Wiggle Honda Pro Cycling’s performance at the Ronde van Vlaanderen – the Tour of Flanders – shows that the team is on track for the big targets approaching, feels team manager Rochelle Gilmore. Black and orange riders Charlotte Becker and Giorgia Bronzini finished the 139km race in 16th and 18th respectively, in a group 1’21” behind race winner Ellen van Dijk (Boels-Dolmans), but were significantly just 20 seconds behind the battle for the podium places.
“The girls rode well,” said Gilmore after the race. “We don’t really have a Classics rider and we’re looking to peak for the Tour of Britain and the Chinese World Cup in May, so we’ve not really peaked yet with our lead riders. We rode well and we proved that everybody’s level is lifting; to still have five girls there with 30km to go is pretty good.
“I’m happy with the level we’re at, and the timing and everything,” Gilmore added, “and I’m really looking forward to seeing how the Brits go tomorrow and at the Energiewacht Tour.”
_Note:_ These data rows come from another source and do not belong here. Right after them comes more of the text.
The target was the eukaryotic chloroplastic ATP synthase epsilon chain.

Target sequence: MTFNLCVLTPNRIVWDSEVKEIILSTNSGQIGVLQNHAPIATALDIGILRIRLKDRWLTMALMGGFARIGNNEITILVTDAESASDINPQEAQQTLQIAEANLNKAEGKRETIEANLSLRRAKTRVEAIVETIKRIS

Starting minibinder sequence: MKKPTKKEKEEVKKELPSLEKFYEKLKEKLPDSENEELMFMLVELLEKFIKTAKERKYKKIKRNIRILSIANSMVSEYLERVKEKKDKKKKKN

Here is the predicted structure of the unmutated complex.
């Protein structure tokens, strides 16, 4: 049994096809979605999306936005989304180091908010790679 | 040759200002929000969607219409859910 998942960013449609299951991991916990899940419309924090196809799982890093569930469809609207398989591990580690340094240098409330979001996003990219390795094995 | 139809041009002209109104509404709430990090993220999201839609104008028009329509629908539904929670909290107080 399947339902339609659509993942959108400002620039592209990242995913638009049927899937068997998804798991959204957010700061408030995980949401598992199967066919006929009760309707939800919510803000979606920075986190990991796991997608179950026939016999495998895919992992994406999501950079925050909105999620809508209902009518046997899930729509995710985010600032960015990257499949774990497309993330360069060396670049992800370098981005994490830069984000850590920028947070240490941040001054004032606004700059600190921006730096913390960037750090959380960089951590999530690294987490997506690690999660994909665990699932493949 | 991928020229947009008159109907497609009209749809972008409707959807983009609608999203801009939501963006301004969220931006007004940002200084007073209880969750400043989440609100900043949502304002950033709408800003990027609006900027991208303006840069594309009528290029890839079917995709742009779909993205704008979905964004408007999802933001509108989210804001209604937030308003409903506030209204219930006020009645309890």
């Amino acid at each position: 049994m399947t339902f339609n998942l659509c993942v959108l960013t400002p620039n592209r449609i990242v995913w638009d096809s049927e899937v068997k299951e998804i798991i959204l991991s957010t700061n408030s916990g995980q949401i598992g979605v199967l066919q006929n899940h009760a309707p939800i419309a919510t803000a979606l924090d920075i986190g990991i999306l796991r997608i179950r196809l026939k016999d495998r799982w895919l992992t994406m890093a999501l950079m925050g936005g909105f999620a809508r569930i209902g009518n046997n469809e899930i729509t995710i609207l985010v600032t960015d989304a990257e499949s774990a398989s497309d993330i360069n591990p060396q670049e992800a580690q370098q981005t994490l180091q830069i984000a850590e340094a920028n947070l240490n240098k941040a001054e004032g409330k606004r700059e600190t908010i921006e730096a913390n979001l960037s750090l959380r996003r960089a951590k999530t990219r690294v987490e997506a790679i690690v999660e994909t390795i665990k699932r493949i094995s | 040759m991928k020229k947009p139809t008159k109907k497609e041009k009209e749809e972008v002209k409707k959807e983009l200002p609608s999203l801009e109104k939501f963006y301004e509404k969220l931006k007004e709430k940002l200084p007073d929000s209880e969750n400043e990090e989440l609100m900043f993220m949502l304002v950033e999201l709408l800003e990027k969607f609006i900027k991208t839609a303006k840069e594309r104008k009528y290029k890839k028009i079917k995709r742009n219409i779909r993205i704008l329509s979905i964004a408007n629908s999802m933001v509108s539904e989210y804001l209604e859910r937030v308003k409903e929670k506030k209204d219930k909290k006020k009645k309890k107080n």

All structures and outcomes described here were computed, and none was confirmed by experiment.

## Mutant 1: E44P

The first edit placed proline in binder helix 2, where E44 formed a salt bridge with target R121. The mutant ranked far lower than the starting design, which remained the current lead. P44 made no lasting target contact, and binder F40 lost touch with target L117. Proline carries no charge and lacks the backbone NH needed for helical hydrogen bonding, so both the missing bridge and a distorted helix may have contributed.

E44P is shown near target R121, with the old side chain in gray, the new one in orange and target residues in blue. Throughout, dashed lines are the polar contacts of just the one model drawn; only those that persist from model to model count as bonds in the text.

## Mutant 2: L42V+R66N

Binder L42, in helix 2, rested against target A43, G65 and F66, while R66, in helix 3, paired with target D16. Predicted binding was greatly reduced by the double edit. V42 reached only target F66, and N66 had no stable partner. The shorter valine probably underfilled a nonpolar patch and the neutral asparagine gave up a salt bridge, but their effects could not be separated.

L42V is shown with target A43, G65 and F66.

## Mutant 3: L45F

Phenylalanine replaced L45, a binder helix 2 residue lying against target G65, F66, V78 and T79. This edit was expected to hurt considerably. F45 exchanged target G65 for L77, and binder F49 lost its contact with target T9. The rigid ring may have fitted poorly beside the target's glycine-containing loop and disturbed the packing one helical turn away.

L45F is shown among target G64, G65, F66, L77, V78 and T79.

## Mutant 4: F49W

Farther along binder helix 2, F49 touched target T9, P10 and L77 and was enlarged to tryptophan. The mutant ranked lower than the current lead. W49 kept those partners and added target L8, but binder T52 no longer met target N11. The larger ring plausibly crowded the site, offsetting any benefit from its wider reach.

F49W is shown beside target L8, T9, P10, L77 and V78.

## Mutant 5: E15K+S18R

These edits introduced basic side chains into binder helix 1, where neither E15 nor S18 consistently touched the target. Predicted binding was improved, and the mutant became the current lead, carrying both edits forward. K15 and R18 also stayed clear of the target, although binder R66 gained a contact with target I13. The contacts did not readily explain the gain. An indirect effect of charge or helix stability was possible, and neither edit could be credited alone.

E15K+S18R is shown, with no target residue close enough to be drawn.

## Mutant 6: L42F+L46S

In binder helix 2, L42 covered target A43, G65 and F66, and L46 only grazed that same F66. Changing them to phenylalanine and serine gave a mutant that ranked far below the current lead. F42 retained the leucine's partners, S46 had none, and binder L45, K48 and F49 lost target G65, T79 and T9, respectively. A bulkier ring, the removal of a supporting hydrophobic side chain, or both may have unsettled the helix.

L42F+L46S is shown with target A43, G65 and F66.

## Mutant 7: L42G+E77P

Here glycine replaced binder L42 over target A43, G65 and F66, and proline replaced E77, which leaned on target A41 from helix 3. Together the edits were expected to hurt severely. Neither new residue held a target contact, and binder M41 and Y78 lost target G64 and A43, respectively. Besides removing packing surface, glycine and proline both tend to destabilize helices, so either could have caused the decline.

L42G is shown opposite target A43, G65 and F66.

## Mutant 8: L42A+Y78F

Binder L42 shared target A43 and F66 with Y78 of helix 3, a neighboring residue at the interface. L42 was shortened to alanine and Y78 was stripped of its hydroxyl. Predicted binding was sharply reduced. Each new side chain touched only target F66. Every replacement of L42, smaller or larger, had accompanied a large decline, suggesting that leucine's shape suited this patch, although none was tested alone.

Two-time road World champion Bronzini was a victim of one of the numerous crashes that hit the peloton in the early kilometres of the race. She was not badly hurt, but the fall affected the Italian a little.
“It was a big crash and I fell on the other girls, so I just had a handlebar on the leg,” Bronzini explained. “That leg was a little bit sore though, and I felt it a little bit on the cobbles later on.
“In the finale I was in a little bunch with Lotte after the last climb, and tried to work because the little bunch was only ten seconds for us, but when she came up to work the others stopped. It was impossible that Lotte alone could catch seven girls.
“In the end we were a little bit sad because we were only [20] seconds away from second place,” Bronzini added, “so if someone had given us a hand we could have fought for the podium.”
Wiggle Honda Pro Cycling will be joined by British Olympic and World Champions Laura Trott and Dani King, as well as New Zealander Emily Collins, in tomorrow’s GP Dottignies, where Bronzini is optimistic that the team can perform well again.
“We have three fresh girls tomorrow, so I hope that they can be ready and, if we arrive in a sprint I will give everything again,” she said.
Wiggle Honda Pro Cycling’s Australian Peta Mullens was riding her very first Ronde van Vlaanderen and, despite some pre-race nerves, finished safely in the peloton alongside teammate, Swedish Champion Emilia Fahlin.
“I was pretty nervous after doing recon, because even recon-ing the course is really hard. I reckon they’ve pretty much given us the toughest 140km of the men’s race!” Mullens laughed.
“It kind of settled down after the first two cobbled sections, and it didn’t really ramp up again until the last three sections. But with 20km to go I started vomiting, with 10km to go I started cramping; I was just a mess really, and I was pretty glad to see the finish.
“For me, especially as I’m not European, Flanders is such a massive race in Australia – with everybody up until two or three o’clock in the morning watching them – it was a little bit surreal for me,” Mullens said.
“Riding up the Paterberg just seemed like a sort of dream to me,” she added. “It’s hard to describe to the Europeans, because it’s just so normal to them. I was going up the Paterberg and gasping for oxygen, and all I could smell was the cigarette smoke, the beer, the frites… it was really surreal, I was a bit caught up in the moment really…”
Wiggle Honda Pro Cycling will line up at tomorrow’s GP Dottignies with Charlotte Becker, Giorgia Bronzini, Laura Trott, Dani King, Emily Collins and either Emilia Fahlin or Rochelle Gilmore.